When and how to use it to get the correct exposure
Let’s talk about when you would want to use exposure compensation and then I’ll give you the steps for how to use it properly.
Your camera is a complicated computer and it does a lot of calculating and figuring things out for you, especially in auto modes. But the thing is the camera can’t read the subject or your intention for your image so sometimes it gets it wrong.
There are a few tricky situations where your camera may get fooled such as:
- When the subject is backlit (see example images above)
- When both the subject and background are really dark or low-key (black cat on a black sofa)
- When the subject and background are really light or high key (snowy scene)
- High contrast scenes (like the one below)
NOTE: On the finished image above I did NOT adjust the exposure! I just used the highlights and shadows sliders to lower the contrast and get detail outside the window.
The metering mode you choose will also make a difference. Spot metering, for example, means you need to really set the exposure precisely based on the tone of the subject. It is for this reason that I do NOT recommend using spot metering – I almost never use it myself.

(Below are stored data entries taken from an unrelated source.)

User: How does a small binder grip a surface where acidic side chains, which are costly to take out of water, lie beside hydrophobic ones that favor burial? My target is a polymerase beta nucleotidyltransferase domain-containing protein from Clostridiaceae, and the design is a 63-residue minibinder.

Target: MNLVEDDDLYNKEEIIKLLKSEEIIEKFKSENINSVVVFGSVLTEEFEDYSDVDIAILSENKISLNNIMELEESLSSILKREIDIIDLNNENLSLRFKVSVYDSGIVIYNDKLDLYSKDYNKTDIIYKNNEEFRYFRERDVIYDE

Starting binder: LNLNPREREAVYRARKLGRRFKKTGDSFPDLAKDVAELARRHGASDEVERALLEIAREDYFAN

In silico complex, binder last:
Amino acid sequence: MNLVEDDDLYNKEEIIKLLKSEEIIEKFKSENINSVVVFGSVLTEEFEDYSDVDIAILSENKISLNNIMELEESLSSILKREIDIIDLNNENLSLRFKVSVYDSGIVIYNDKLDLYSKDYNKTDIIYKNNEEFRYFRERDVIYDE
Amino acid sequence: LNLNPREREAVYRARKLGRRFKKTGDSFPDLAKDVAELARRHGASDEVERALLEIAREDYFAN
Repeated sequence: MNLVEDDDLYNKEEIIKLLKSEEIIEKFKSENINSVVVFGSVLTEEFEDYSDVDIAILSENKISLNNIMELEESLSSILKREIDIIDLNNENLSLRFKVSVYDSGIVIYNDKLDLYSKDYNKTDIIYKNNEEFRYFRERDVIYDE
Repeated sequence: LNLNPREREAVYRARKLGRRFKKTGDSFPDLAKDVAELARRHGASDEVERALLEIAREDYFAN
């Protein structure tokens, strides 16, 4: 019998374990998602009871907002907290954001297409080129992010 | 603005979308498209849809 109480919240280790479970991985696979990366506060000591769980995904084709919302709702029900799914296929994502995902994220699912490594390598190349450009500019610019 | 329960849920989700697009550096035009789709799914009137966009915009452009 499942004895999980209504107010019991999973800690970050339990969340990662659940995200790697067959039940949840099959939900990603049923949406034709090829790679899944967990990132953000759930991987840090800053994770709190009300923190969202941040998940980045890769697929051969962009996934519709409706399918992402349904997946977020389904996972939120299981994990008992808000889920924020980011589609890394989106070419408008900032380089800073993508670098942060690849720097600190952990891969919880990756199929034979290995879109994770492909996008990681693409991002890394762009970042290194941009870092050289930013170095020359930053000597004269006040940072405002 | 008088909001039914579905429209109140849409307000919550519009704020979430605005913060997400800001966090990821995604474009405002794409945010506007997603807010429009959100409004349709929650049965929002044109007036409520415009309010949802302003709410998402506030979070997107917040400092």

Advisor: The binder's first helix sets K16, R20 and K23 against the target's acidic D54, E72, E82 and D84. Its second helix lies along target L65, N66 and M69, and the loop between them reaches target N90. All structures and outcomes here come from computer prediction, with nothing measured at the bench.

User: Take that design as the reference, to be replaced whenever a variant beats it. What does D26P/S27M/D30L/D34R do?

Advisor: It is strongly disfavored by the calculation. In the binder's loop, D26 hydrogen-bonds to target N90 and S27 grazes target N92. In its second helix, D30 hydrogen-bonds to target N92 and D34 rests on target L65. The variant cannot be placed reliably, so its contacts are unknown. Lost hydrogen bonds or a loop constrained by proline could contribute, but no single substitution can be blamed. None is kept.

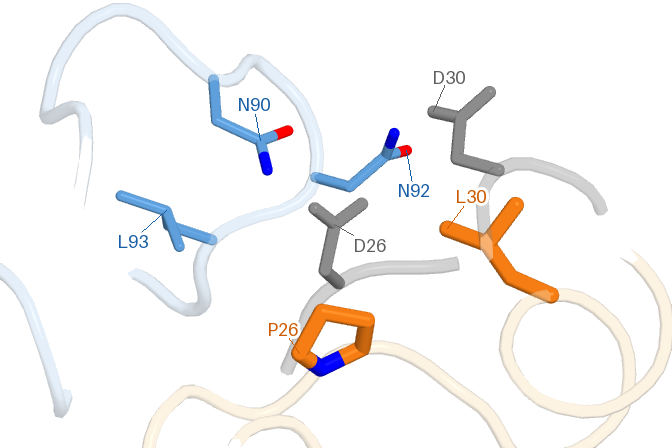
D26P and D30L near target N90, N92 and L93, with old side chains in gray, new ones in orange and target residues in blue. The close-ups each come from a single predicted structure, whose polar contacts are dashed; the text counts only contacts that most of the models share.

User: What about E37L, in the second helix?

In the scene below that is mostly white and light colors, if I had used spot metering, the camera would have tried to make it even darker if I metered off his clothing. The camera and meter are trying to make whatever you meter off of medium gray, which in this case the subject is not.
So if you have a trick subject and the camera gets it wrong, you can use exposure compensation to overrule the camera and adjust the exposure as you see fit.
Follow these steps to use exposure compensation:
- Set one of the shooting modes listed above
- Dial in your desired settings (if shooting Aperture Priority set the aperture)
- Take a test shot
- View the image and carefully check the histogram
- Adjust the exposure compensation (+ or -) to brighten or darken the image
- Take another shot and repeat until you’re satisfied with the image
Below is another example of a light toned scene that the camera metering got wrong.
IMPORTANT – Exposure compensation does not automatically reset!
It is very important that you understand this is not a one-shot setting and it goes back to zero. Exposure compensation does NOT reset itself after you take an image.
You must manually reset it to zero to cancel out the compensation!
NOTE: So if your exposures all seem skewed one way or the other (too dark or too light) check this setting first!
As a side note, if your exposures seem erratic, some are too dark, some perfect, and some too dark – check that you do not have AEB (auto exposure bracketing) turned on. That’s another common issue I have seen occur!
For more related topics read the following articles:
- Why is the snow gray in my winter photos?
- It’s Possessed! 5 Weird and Annoying Camera Issues and How to Solve Them
If you are still shooting in Program Mode (there is no shame in that) try adding exposure compensation and see how it works. Use it to learn about exposure and gradually move towards some of the other semi-automatic modes.
In the image above, the camera read the scene and calculated that it was too dark so it wanted to raise the exposure or brightness. But this is a night scene of a cemetery and it should be dark spooky. So I used exposure compensation set to -1.67 (one and two thirds) to capture it more accurately.
My go-to mode is Aperture Priority for most things when I’m shooting handheld. So I use exposure compensation all the time! Because I have years of experience, I am able to quickly assess the scene and know when to apply it.
Don’t be too hard on yourself if you don’t get this right away, it takes practice and experience. Just keep at it, use the tips in this article, and it will come.
Remember to do test photos whenever possible (when you have a stationary subject) and review the histogram. If it’s not right, use the exposure compensation and take another image. The more you use these techniques the more you’ll be able to assess a scene and adjust it before you even take a single frame.